Quanto a defesa do branqueamento, ou do “embranquecimento”, tinha como ponto de partida o fato de que, dada a realidade do processo de miscigenação na história brasileira, os descendentes de negros passariam a ficar mais brancos a cada nova prole gerada. O país via a miscigenação como algo positivo, por conta da sobreposição dos traços da raça branca sobre as outras, a negra e a indígena, que serviram de argumento para justificar a fase do Neocolonialismo. 
A maioria dos intelectuais da época foi inábil em perceber que os problemas brasileiros eram consequências da estrutura econômica e política vivida pela nação e não por causa mestiçagem.
Apesar do preconceito racial e a forma como tudo ocorreu, depois de mais de 100 anos da chegada dos imigrantes alemães à nova pátria, estes deixaram um legado cultural do período colonial que foi, sem dúvida, para as terras capixabas, o mais precioso patrimônio herdado do continente europeu. 
Deram os traços principais da cultura capixaba. As Igrejas, casarios, calçamentos guardam ainda marcas das influências destes e de outros povos que também vieram no período. 
O Espírito Santo, hoje, é o resultado de uma mistura, um encontro de raças que faz a sua história rica de tradição e costumes, e de grande riqueza cultural e econômica para o Estado.
O romance trata de vários temas que era realidade na época, como Racismo, Preconceito, Imigração, Política de branqueamento, sendo, portanto, um livro considerado regionalista e documental. 
Podemos então concluir, que tanto o testemunho quanto a ficção se misturam, mas não se anulam, cabendo ao leitor lidar com essa fronteira.
4. REFERÊNCIAS
ARANHA, Graça.

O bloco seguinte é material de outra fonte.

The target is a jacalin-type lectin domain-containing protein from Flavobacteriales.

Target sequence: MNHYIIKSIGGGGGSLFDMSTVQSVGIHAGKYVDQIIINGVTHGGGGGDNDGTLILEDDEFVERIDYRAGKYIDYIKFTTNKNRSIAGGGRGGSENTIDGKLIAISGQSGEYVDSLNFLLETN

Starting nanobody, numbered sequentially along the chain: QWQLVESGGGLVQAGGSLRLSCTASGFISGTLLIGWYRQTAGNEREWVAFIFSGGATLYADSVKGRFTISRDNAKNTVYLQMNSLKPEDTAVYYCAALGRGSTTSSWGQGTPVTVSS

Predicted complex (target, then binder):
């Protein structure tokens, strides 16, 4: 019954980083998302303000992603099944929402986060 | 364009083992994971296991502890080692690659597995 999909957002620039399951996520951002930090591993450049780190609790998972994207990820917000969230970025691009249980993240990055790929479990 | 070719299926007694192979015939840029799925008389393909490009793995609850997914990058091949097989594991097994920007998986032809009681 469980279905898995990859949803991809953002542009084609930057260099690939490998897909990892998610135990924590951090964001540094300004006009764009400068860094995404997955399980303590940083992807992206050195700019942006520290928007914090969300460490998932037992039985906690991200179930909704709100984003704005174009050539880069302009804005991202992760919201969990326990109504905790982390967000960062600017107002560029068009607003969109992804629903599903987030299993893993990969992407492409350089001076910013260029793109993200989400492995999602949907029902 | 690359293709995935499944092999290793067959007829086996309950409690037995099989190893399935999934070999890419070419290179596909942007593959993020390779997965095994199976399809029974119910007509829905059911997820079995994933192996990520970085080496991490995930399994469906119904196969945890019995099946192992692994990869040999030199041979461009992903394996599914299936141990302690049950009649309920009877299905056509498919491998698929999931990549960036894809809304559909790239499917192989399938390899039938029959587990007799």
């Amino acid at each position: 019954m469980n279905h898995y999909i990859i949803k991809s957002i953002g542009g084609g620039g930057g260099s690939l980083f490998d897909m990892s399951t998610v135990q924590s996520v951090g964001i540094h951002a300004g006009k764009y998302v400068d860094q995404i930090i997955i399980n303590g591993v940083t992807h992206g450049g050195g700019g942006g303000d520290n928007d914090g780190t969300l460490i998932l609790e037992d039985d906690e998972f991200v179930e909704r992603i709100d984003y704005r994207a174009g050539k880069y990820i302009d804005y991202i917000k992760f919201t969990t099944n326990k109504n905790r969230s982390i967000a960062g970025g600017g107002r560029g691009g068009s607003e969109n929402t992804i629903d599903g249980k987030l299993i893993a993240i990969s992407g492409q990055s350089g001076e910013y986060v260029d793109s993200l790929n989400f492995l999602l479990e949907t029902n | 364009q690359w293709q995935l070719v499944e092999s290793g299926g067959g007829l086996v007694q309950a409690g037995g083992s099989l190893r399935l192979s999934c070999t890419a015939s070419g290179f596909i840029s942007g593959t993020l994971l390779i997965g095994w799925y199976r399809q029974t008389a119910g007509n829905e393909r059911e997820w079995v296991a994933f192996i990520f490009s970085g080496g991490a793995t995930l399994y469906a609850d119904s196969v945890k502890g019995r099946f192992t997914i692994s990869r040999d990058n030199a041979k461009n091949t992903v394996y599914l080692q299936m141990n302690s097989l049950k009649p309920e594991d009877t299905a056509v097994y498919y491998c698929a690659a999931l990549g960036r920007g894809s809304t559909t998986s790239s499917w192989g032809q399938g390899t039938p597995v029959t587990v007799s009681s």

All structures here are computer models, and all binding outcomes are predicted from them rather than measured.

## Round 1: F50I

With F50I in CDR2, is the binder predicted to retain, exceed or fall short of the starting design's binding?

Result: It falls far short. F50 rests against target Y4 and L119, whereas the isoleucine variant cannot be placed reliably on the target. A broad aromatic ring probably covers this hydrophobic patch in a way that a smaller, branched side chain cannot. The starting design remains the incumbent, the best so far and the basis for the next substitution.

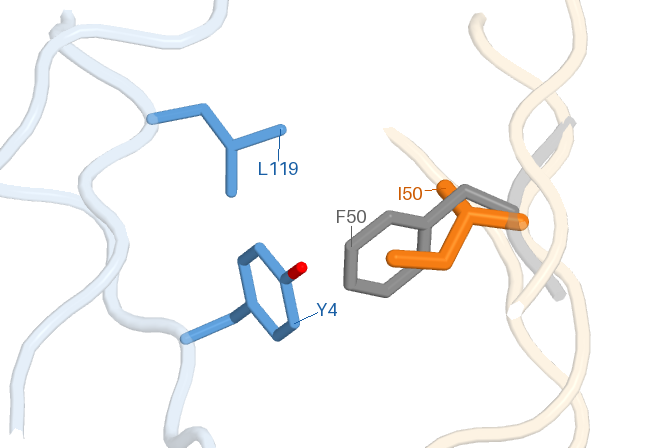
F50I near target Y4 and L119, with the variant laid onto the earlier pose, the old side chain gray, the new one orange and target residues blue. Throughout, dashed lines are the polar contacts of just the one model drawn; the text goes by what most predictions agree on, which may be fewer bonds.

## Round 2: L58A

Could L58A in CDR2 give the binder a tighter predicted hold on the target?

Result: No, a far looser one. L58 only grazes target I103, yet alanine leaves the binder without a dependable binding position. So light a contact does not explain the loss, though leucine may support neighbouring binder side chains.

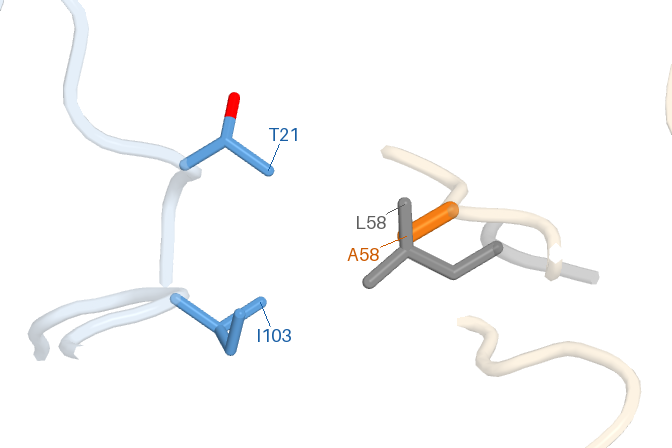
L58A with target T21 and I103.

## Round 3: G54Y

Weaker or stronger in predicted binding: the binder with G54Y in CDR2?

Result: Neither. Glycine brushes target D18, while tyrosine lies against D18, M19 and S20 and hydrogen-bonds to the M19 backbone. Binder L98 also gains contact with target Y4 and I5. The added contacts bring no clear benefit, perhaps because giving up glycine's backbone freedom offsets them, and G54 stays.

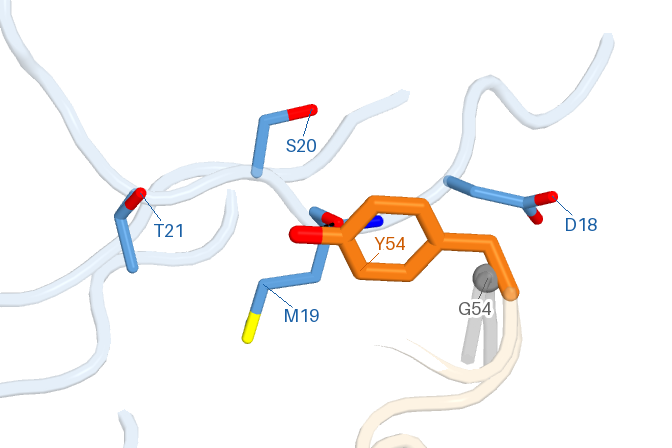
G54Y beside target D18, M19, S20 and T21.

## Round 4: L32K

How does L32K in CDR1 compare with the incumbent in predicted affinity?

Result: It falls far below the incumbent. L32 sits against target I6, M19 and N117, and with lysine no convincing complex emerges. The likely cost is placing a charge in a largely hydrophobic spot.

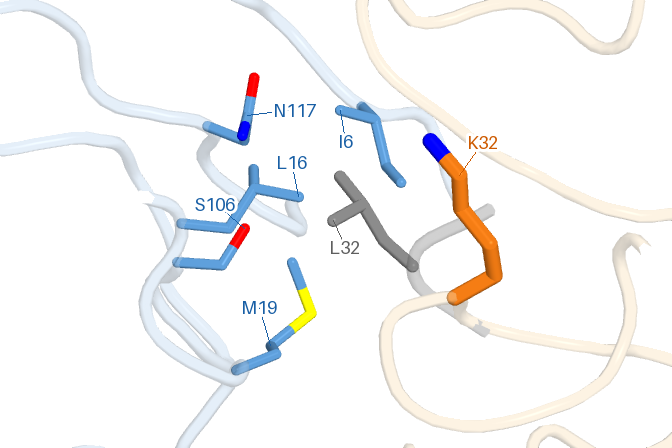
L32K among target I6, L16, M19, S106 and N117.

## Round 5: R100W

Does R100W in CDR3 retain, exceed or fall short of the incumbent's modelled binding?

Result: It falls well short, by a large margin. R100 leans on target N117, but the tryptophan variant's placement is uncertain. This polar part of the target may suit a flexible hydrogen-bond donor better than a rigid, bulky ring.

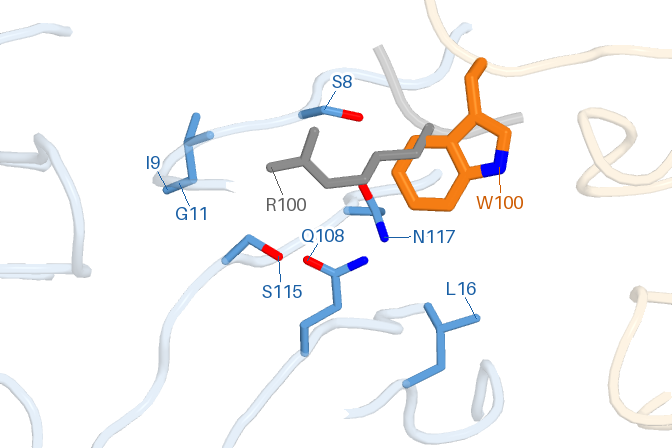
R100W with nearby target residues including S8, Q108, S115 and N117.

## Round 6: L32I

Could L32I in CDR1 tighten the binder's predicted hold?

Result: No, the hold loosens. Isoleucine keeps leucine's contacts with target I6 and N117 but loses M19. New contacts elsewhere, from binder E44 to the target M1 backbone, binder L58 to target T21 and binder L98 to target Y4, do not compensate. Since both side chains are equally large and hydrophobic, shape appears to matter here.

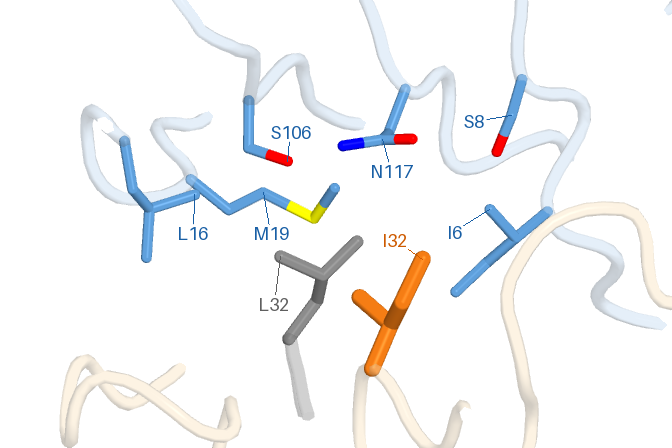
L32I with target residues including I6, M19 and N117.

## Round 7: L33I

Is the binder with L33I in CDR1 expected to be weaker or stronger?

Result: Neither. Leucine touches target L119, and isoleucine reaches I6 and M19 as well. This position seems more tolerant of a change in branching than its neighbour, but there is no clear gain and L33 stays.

Canaã. 1 ed. Rio de Janeiro: Fundação Darcy Ribeiro, 2013. 280 p.
BRASILEIRO, C.; FÁVERO, A. Literatura Brasileira III. 1ª Ed. Rio de Janeiro: SESES, 2016.
BOSI, Alfredo. História concisa da Literatura Brasileira. 3ª ed. São Paulo: Cultrix, ano 90-95. 
FOGAL, Alex A. A Estilização da Imigração em Canaã. Disponível em: <http://revistas.fw.uri.br/index.php/literaturaemdebate/article/view/628> Acesso em: 09 out.2019.
RÖLKE, Helmar Reinhard. Descobrindo Raízes. 1ª ed. Vitória: UFES, 1996.
RÖLKE, Helmar Reinhard. Raízes da Imigração Alemã: História e Cultura Alemã no Estado do Espírito Santo. Vitória: Arquivo Público do Estado do Espírito Santo, 2016.
SCHWARCZ, Lília Moritz. O espetáculo das raças: cientistas, instituições e questão racial no Brasil. 1870-1930. São Paulo: Companhia das Letras, 1993.
SEYFERTH, Giralda. Construindo a nação: hierarquias raciais e o papel do racismo na política de imigração e colonização. In: MAIO, M. C. e Santos, R. V. (orgs.). Raça, Ciência e Sociedade. Rio de Janeiro, Ed. Fiocruz/CCBB, 1996.
TAMANO, Luana T.O. O Cientificismo das Teorias Raciais mm O Cortiço e Canaã. Disponível em: <www.scielo.br/scielo.php?script=sci_arttext&pid=S0104-59702011000300009>. Acesso em: 09 out.2019.
TUFANO, Douglas. Estudos de Literatura Brasileira. 4 ed. rev. e ampl. São Paulo: Moderna, 1988.